Directions for this task - Your answer should repeat every line of the records below in which the word "dashes" appears.

================================

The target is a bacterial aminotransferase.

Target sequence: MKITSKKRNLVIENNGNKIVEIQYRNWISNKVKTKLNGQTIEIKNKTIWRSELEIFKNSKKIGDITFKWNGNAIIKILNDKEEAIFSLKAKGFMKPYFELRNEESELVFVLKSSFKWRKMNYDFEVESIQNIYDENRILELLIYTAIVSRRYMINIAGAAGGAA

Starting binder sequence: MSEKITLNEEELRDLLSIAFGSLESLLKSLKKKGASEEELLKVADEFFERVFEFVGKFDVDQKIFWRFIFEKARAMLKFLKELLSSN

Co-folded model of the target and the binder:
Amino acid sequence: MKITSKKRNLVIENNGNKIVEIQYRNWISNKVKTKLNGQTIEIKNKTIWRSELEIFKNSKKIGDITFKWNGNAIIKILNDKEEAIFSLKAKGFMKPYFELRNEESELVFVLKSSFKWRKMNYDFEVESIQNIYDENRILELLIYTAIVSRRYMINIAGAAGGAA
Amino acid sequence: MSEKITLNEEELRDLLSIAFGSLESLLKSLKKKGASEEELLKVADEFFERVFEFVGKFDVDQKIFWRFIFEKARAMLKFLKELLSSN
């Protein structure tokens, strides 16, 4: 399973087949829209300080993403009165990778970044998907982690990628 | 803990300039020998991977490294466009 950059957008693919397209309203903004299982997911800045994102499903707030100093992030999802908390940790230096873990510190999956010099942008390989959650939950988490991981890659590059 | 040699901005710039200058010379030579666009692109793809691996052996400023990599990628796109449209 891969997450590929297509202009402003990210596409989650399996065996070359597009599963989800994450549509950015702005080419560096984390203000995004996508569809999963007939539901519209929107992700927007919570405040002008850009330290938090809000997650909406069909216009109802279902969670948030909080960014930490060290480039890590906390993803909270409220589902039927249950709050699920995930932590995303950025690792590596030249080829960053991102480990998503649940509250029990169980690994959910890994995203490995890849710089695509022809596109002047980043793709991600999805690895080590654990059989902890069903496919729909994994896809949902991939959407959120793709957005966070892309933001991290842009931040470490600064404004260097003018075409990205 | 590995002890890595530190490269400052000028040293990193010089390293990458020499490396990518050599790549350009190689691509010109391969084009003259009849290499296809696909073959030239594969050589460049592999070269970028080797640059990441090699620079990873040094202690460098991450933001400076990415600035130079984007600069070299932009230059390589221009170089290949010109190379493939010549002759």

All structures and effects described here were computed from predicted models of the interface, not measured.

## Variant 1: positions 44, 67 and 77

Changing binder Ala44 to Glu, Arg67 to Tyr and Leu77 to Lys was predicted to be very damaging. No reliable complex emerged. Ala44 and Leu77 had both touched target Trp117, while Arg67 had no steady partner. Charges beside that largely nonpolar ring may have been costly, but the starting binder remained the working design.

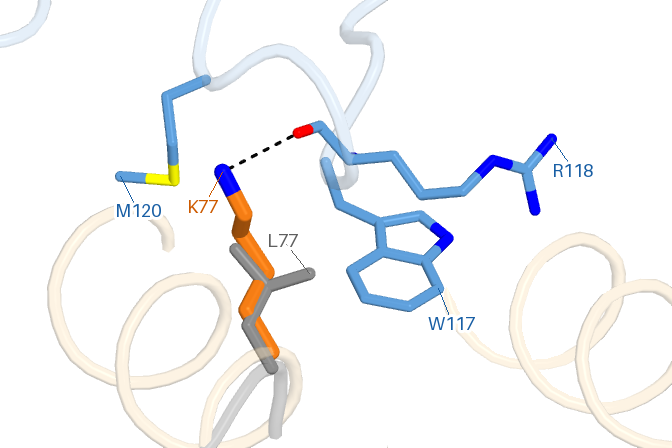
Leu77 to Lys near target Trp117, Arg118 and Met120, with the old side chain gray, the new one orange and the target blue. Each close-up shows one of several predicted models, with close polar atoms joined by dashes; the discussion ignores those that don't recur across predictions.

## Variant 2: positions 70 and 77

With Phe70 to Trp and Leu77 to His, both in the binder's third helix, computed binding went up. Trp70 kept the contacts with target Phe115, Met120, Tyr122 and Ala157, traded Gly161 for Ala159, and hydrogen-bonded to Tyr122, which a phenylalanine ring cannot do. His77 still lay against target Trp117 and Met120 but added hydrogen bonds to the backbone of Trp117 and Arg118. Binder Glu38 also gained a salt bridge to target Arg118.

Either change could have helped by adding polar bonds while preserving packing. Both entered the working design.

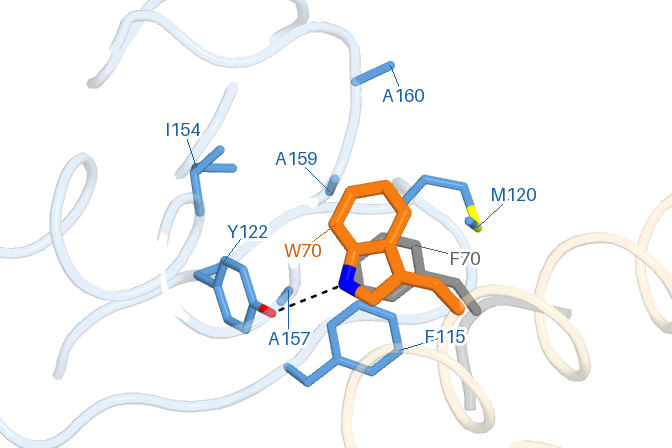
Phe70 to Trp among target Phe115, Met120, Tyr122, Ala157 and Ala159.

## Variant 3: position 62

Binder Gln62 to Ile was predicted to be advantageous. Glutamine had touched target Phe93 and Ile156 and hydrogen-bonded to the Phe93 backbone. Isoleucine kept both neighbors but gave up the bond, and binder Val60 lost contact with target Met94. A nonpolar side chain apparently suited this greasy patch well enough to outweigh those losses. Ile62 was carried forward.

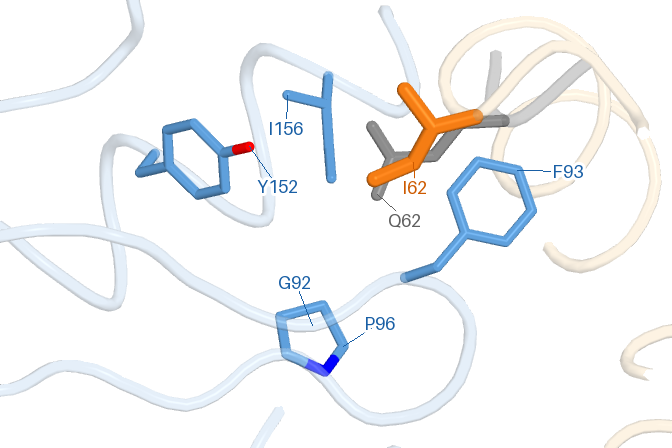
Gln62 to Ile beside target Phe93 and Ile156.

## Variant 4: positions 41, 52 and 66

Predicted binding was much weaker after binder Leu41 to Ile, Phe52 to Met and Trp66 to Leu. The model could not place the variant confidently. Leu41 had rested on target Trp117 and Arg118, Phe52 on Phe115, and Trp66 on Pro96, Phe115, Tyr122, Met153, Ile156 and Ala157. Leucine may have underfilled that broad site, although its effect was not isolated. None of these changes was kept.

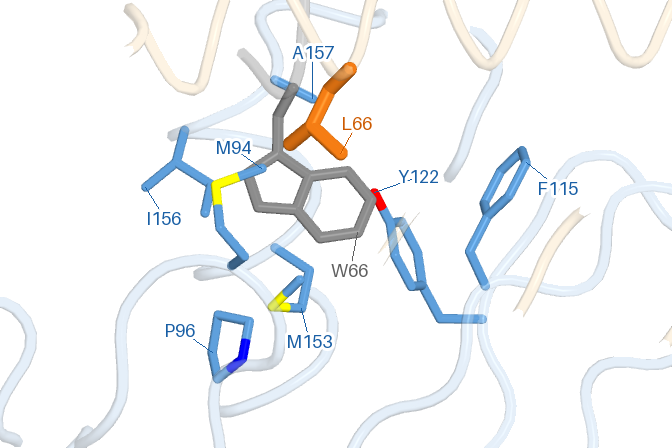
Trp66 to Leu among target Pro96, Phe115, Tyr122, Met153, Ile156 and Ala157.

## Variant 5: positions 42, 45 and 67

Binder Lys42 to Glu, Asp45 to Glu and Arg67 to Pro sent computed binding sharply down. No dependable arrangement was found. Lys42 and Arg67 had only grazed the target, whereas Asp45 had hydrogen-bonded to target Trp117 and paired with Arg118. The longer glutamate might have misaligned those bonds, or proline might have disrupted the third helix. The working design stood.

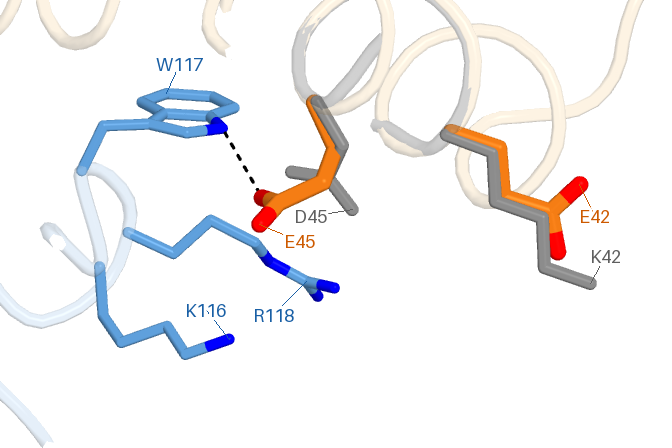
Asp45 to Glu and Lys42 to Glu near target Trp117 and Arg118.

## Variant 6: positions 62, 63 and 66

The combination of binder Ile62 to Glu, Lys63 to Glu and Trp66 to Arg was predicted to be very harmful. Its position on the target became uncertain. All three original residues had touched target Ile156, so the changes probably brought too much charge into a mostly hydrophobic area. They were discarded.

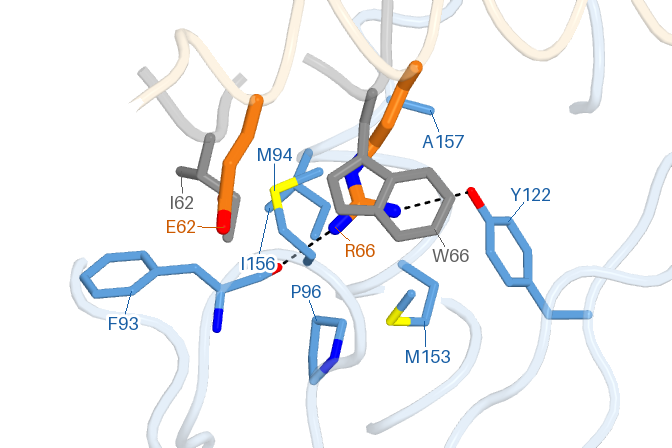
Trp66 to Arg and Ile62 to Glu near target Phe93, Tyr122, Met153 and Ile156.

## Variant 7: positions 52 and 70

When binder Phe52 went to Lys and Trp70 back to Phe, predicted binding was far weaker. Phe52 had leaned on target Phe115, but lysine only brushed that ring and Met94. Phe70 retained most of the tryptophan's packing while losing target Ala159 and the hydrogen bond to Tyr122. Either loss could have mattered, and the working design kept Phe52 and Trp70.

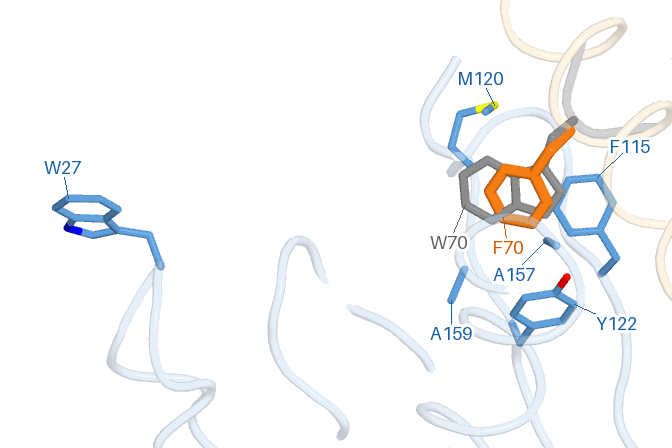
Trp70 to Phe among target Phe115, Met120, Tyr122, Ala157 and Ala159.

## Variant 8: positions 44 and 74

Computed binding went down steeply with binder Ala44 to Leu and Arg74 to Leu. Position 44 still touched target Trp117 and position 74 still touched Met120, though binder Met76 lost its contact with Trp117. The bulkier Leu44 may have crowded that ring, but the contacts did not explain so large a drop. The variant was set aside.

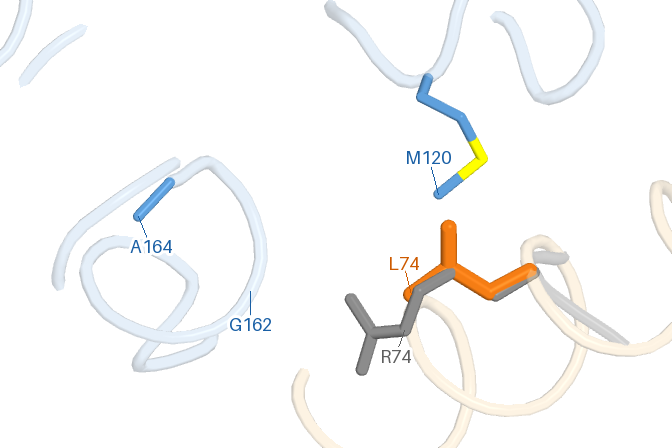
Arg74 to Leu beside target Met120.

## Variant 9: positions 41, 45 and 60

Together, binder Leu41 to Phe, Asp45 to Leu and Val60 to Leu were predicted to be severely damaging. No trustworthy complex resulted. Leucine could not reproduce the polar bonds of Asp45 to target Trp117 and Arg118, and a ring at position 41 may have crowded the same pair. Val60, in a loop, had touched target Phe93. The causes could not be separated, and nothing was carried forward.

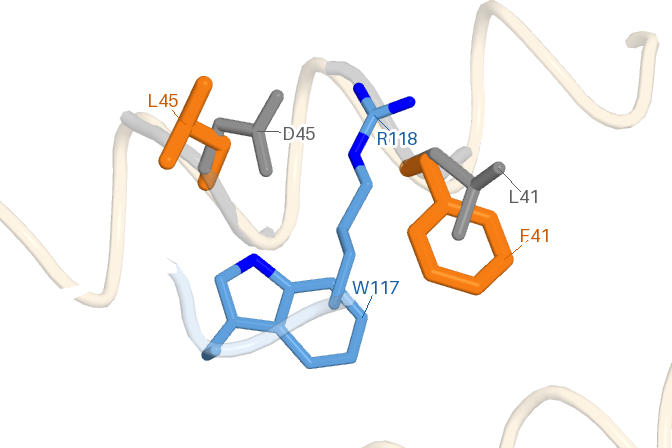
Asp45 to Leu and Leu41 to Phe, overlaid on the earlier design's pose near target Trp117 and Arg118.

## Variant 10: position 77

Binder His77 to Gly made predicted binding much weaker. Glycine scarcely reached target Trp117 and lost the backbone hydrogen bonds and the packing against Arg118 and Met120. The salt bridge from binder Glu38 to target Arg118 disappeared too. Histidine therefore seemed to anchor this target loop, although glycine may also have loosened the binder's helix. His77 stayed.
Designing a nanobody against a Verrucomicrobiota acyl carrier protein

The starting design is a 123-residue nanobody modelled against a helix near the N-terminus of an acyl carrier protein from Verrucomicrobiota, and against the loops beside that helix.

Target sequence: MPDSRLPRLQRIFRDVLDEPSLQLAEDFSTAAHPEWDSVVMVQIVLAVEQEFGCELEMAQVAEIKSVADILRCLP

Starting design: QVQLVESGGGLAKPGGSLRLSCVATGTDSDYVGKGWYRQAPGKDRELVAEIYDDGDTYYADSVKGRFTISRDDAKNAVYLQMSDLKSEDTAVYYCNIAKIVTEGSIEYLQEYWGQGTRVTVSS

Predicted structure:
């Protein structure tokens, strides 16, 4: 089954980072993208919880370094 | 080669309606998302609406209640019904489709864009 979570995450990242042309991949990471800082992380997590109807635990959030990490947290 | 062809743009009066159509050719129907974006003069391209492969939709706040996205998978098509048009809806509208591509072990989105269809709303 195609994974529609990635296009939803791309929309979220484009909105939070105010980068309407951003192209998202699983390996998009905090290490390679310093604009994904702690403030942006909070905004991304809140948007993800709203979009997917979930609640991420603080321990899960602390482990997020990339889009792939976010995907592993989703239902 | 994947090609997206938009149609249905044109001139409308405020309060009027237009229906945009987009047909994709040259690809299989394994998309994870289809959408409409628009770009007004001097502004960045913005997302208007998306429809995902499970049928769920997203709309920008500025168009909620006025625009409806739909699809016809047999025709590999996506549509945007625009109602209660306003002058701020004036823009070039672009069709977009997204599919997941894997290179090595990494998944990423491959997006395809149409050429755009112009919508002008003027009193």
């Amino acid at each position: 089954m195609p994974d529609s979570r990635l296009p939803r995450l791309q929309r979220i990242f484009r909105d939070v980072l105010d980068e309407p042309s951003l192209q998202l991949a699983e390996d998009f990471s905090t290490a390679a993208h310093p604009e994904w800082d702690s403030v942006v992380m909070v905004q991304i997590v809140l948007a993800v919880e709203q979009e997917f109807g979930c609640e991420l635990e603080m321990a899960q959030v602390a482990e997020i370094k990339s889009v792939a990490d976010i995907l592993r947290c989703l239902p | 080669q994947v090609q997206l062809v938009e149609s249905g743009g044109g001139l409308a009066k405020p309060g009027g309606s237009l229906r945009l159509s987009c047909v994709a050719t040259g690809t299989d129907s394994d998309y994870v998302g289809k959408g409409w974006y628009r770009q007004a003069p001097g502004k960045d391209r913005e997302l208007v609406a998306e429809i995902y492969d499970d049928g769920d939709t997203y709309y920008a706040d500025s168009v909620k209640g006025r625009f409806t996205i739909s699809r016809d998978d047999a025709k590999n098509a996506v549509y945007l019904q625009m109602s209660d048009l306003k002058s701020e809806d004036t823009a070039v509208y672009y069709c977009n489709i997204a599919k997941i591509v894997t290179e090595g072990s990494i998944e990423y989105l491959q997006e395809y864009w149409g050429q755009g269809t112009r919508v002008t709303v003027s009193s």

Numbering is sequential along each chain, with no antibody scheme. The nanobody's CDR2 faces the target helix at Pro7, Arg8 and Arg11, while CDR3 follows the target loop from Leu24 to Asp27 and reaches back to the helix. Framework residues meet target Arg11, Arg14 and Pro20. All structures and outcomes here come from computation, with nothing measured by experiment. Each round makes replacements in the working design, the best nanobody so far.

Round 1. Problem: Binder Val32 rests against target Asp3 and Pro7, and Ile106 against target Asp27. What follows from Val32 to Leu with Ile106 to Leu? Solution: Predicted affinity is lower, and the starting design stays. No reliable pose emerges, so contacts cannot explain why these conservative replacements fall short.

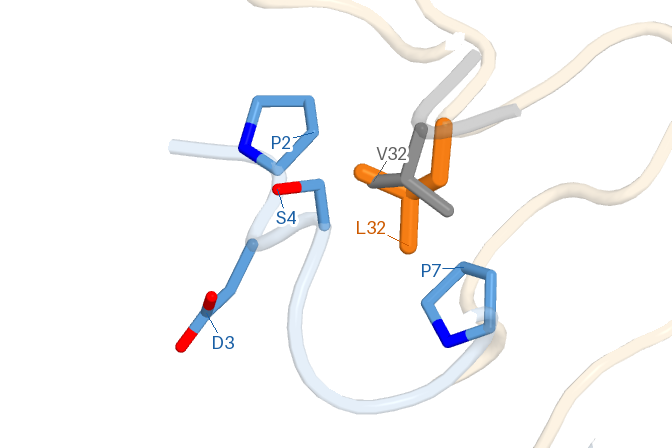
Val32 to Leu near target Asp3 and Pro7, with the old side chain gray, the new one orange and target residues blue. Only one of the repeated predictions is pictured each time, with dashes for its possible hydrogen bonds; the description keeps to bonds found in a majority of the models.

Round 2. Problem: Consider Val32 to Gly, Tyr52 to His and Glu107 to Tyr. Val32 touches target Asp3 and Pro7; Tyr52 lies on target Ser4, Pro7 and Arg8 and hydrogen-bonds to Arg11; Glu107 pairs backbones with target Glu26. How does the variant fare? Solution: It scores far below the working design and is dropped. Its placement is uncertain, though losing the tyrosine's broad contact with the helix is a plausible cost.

================================

Exercise answer -
Leu77 to Lys near target Trp117, Arg118 and Met120, with the old side chain gray, the new one orange and the target blue. Each close-up shows one of several predicted models, with close polar atoms joined by dashes; the discussion ignores those that don't recur across predictions.
Val32 to Leu near target Asp3 and Pro7, with the old side chain gray, the new one orange and target residues blue. Only one of the repeated predictions is pictured each time, with dashes for its possible hydrogen bonds; the description keeps to bonds found in a majority of the models.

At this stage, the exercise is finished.